WHAT WERE we listening to 50 years ago?
The year 1969 began with Peter Sarstedt’s Where do you go to, my lovely? occupying the top spot on the UK Charts for four consecutive weeks.
The song divides opinions. Some see it as innovative and expressing true emotion (a view endorsed when it won an Ivor Novello award); others find it coy and kitsch. Nonetheless, its popularity in 1969 continued, with the song being played on the radio for years afterwards.
It’s a song with a sting in its tail (no spoilers here – you’ll have to listen!) which some believe make it almost a protest song about the material and human casualties of capitalism. Others see it as an existential comment on the outsider/insider theme.

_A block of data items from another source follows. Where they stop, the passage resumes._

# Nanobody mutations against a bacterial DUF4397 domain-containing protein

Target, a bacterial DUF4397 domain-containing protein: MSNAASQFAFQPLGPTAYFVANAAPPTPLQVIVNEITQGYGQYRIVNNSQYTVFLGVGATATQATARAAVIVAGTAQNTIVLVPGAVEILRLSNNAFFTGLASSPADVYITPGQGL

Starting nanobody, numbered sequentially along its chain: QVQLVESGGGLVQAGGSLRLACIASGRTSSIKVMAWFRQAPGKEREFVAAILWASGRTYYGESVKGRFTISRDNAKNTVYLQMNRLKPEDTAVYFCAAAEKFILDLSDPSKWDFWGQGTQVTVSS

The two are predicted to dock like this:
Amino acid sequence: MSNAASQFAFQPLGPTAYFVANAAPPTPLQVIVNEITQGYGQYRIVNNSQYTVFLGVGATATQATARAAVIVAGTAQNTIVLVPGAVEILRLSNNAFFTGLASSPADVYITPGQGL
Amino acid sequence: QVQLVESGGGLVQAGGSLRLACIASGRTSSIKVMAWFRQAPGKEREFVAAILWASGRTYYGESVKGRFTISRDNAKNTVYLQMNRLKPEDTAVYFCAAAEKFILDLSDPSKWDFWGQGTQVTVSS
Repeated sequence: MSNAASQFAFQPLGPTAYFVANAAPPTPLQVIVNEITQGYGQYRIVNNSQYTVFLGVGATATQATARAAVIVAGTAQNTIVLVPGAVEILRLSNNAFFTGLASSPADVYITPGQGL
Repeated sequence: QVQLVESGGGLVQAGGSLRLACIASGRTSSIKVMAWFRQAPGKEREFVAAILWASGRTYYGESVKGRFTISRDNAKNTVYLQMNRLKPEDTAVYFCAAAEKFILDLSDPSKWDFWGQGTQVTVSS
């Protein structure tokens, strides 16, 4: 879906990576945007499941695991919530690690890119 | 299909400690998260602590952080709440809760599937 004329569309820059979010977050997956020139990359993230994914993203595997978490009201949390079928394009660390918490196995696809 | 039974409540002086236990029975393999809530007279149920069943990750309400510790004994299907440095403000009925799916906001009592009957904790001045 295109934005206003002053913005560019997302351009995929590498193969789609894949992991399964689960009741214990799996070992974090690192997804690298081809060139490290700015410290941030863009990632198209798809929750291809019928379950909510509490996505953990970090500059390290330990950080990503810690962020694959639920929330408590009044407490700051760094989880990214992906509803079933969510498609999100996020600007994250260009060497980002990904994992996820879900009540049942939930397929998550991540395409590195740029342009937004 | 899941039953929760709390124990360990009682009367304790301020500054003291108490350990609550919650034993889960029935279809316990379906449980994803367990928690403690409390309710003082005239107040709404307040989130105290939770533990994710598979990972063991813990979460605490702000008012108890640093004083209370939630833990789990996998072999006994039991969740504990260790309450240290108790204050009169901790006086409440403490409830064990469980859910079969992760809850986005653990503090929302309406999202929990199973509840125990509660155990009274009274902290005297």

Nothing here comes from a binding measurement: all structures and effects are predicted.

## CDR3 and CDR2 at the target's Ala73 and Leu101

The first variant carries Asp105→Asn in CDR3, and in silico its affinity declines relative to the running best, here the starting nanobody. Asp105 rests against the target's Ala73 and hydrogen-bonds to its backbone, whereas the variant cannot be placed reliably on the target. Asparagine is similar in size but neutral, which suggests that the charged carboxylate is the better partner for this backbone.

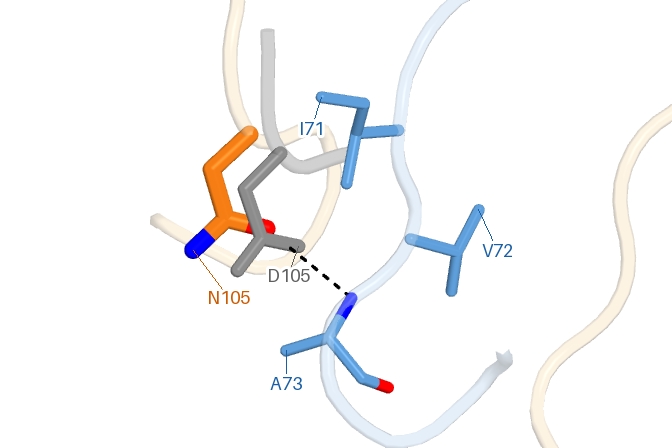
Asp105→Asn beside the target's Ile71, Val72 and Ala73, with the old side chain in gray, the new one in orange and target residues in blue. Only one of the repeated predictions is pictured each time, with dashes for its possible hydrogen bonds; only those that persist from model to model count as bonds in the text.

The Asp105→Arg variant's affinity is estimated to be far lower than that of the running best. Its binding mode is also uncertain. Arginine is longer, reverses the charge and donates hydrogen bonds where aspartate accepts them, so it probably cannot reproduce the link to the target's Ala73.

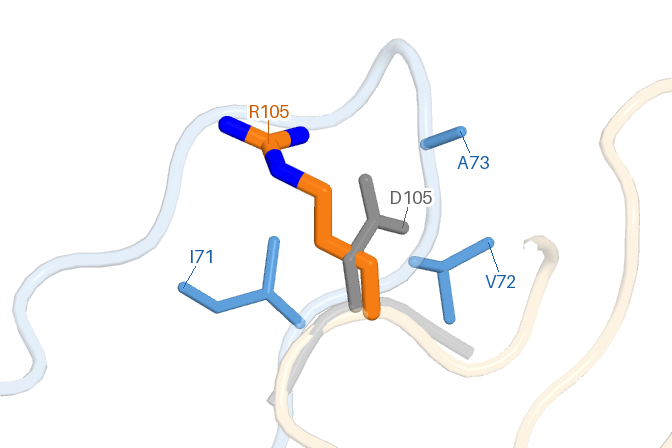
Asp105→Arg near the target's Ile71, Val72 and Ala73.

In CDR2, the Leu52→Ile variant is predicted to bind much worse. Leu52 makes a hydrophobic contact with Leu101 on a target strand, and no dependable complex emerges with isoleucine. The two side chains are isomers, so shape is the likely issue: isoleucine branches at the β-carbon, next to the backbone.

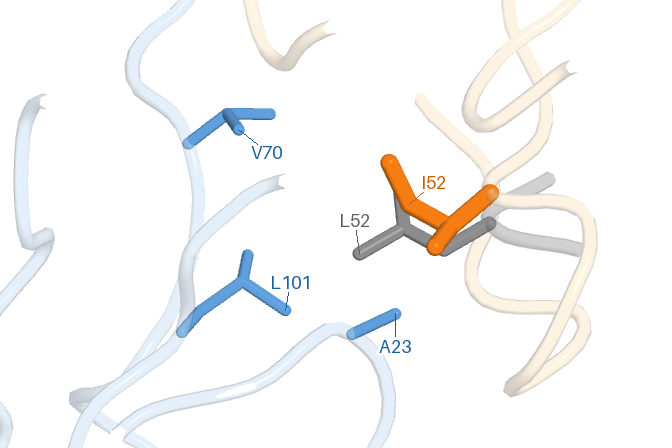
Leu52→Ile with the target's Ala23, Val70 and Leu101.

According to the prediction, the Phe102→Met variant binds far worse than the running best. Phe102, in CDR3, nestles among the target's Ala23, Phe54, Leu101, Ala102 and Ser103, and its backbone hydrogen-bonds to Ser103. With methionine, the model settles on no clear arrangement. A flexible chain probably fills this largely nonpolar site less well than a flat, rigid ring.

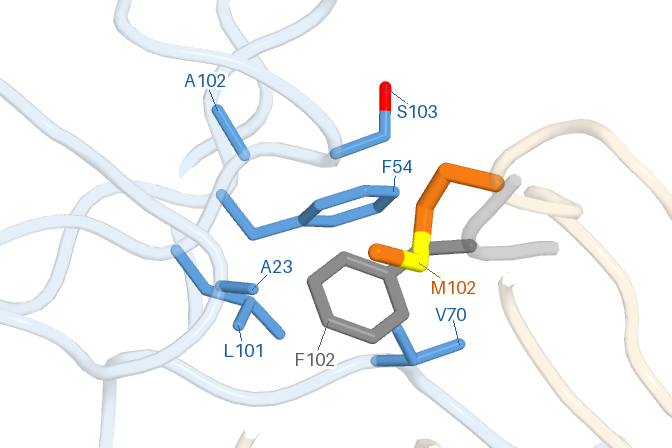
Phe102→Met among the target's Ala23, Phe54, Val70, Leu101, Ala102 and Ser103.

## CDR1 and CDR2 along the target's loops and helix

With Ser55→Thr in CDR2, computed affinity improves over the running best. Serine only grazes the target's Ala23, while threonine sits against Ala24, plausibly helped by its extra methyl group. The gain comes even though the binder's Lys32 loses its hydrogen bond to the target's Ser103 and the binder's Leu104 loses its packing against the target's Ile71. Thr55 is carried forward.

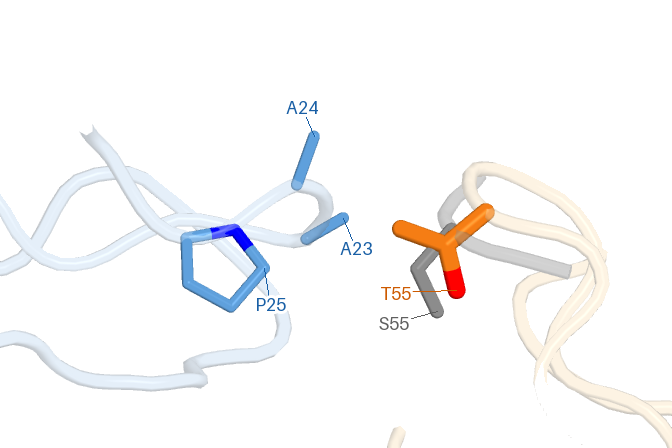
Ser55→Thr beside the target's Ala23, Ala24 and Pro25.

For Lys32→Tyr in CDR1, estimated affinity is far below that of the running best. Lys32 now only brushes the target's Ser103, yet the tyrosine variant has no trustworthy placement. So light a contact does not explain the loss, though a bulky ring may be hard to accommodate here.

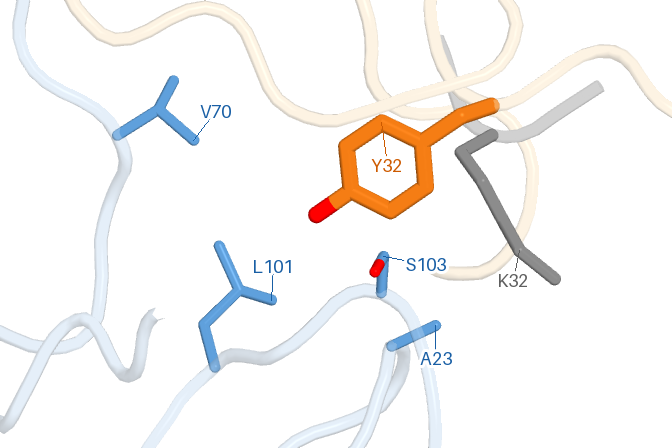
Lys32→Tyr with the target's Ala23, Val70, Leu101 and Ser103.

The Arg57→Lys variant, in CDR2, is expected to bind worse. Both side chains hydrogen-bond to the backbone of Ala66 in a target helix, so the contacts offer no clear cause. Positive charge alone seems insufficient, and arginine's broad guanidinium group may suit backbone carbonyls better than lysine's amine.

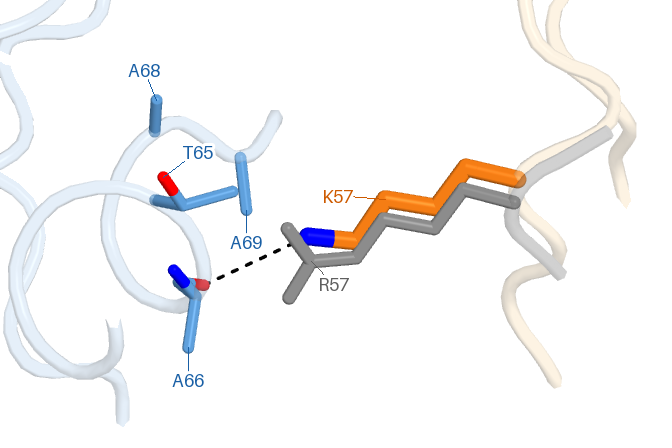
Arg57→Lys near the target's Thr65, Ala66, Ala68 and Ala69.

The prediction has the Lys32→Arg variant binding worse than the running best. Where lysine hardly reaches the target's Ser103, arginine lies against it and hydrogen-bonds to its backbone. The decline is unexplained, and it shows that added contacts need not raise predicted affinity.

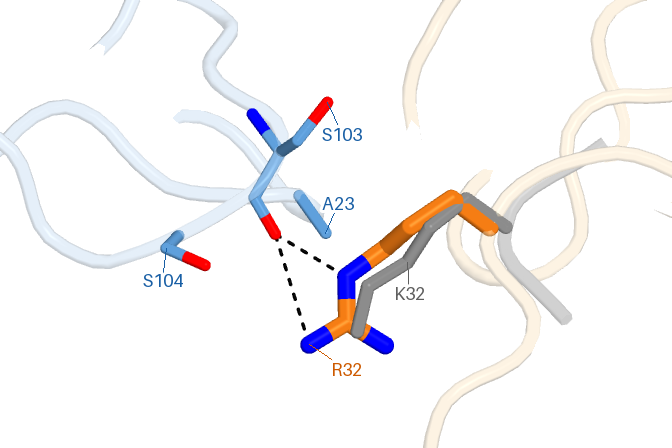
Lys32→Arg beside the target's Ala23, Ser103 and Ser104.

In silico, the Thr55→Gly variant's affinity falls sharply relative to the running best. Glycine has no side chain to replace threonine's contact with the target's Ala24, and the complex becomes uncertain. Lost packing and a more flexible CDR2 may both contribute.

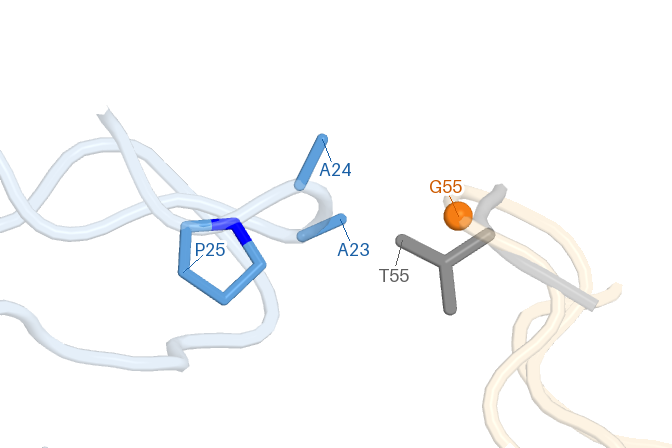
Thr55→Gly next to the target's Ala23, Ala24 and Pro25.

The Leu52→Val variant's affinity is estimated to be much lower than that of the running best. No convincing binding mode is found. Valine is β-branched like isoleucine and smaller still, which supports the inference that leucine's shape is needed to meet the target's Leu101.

Some critics have even claimed its stand was the inspiration for Blur’s Common People, which came out in 1995. Common People is sort of vice versa, in terms of the girls’s standpoint – but it deals with issues of class, truth and imposters in a similar way.
Sarstedt was born in Delhi and went to school in Kurseong in West Bengal, before his parents returned to the UK when Sarstedt was a young teenager.
Sarstedt performed regularly until 2010 and wrote and recorded until 2013. He died in January 2017 – almost 48 years to the day since he first topped the charts with Where do you go to, my lovely?, his biggest hit and his longest lasting one, but not his only success.